Start of STORED DATA

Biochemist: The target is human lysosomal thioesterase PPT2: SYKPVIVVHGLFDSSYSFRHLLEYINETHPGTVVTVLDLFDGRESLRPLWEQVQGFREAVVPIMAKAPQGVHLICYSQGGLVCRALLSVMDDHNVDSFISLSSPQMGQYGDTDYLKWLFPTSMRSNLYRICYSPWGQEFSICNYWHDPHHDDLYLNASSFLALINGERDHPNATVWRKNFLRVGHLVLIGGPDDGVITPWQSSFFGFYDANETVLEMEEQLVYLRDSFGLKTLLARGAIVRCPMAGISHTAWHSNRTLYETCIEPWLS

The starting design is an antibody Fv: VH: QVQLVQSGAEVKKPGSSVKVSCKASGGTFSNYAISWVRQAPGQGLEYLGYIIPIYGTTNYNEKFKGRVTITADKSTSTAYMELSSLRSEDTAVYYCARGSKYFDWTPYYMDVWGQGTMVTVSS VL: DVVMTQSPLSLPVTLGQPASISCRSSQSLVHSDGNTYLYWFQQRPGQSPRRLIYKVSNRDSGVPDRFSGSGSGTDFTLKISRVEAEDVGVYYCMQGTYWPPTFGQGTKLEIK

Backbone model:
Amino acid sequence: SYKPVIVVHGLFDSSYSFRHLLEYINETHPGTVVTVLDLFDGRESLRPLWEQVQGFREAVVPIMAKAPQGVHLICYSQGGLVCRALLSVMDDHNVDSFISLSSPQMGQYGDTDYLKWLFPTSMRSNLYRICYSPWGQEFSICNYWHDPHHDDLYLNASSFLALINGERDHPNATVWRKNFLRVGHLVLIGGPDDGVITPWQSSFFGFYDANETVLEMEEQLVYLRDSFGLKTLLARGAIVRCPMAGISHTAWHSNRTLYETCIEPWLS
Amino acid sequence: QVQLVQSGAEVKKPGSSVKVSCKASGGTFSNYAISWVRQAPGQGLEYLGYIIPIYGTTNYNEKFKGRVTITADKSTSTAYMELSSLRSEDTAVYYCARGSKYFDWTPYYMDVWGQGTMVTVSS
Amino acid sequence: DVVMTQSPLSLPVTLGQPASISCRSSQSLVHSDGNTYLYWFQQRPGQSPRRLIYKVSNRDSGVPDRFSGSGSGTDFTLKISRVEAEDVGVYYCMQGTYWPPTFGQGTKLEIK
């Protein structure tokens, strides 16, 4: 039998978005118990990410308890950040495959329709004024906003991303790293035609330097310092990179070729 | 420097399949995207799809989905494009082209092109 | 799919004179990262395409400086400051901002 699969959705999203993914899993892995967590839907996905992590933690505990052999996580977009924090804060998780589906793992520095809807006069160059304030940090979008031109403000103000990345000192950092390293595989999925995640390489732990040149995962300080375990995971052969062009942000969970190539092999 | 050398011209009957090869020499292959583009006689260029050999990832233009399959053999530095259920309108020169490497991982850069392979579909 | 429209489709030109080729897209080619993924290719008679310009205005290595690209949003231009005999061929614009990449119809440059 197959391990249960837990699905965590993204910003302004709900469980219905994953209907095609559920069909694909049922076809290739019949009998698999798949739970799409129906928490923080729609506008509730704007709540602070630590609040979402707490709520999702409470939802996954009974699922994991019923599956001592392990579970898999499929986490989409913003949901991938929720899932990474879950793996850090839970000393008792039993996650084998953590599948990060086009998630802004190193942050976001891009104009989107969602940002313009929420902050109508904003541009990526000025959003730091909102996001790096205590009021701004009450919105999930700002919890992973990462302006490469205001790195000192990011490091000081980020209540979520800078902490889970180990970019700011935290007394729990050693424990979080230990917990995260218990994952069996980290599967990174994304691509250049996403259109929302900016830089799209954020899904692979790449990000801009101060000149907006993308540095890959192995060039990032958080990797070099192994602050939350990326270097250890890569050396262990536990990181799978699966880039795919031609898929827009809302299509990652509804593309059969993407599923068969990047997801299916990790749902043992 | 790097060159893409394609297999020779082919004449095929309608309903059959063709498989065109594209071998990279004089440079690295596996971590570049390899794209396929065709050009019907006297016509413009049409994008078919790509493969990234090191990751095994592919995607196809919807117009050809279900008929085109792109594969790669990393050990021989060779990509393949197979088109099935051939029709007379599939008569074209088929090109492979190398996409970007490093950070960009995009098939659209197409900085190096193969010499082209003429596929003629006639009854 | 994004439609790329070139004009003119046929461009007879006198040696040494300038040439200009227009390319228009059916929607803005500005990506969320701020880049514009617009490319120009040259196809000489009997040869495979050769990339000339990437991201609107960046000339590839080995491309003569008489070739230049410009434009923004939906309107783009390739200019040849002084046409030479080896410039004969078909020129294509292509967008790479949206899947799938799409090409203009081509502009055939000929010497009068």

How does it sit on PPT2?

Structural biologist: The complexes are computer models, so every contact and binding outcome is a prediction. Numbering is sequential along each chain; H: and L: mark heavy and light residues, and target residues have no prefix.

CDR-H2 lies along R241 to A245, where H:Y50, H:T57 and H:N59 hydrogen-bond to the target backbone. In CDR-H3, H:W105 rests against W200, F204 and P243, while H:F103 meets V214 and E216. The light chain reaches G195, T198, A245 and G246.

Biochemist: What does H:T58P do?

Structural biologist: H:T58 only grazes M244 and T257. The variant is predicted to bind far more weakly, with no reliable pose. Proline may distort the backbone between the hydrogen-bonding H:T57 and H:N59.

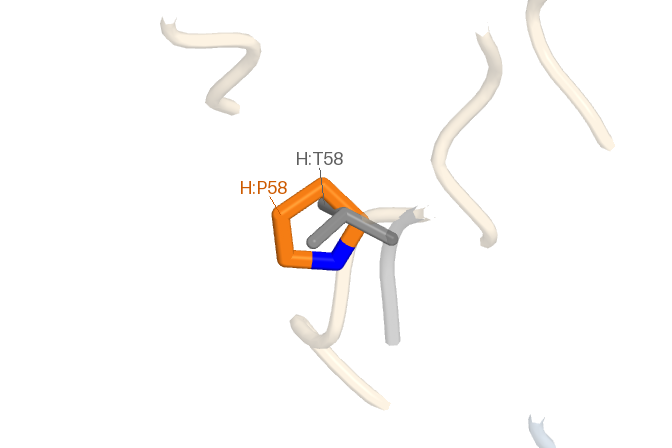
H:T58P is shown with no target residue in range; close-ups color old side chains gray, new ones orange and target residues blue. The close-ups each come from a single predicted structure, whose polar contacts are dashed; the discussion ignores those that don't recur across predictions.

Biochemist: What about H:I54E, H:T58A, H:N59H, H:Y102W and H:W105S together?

End of STORED DATA

- _YOUR GOAL_:
Copy exactly, please, every line from the one holding "CDR-H2 lies along" through the last line of the data, both ends included, and no pictures.

- _EXPECTED OUTPUT_:
CDR-H2 lies along R241 to A245, where H:Y50, H:T57 and H:N59 hydrogen-bond to the target backbone. In CDR-H3, H:W105 rests against W200, F204 and P243, while H:F103 meets V214 and E216. The light chain reaches G195, T198, A245 and G246.

Biochemist: What does H:T58P do?

Structural biologist: H:T58 only grazes M244 and T257. The variant is predicted to bind far more weakly, with no reliable pose. Proline may distort the backbone between the hydrogen-bonding H:T57 and H:N59.

H:T58P is shown with no target residue in range; close-ups color old side chains gray, new ones orange and target residues blue. The close-ups each come from a single predicted structure, whose polar contacts are dashed; the discussion ignores those that don't recur across predictions.

Biochemist: What about H:I54E, H:T58A, H:N59H, H:Y102W and H:W105S together?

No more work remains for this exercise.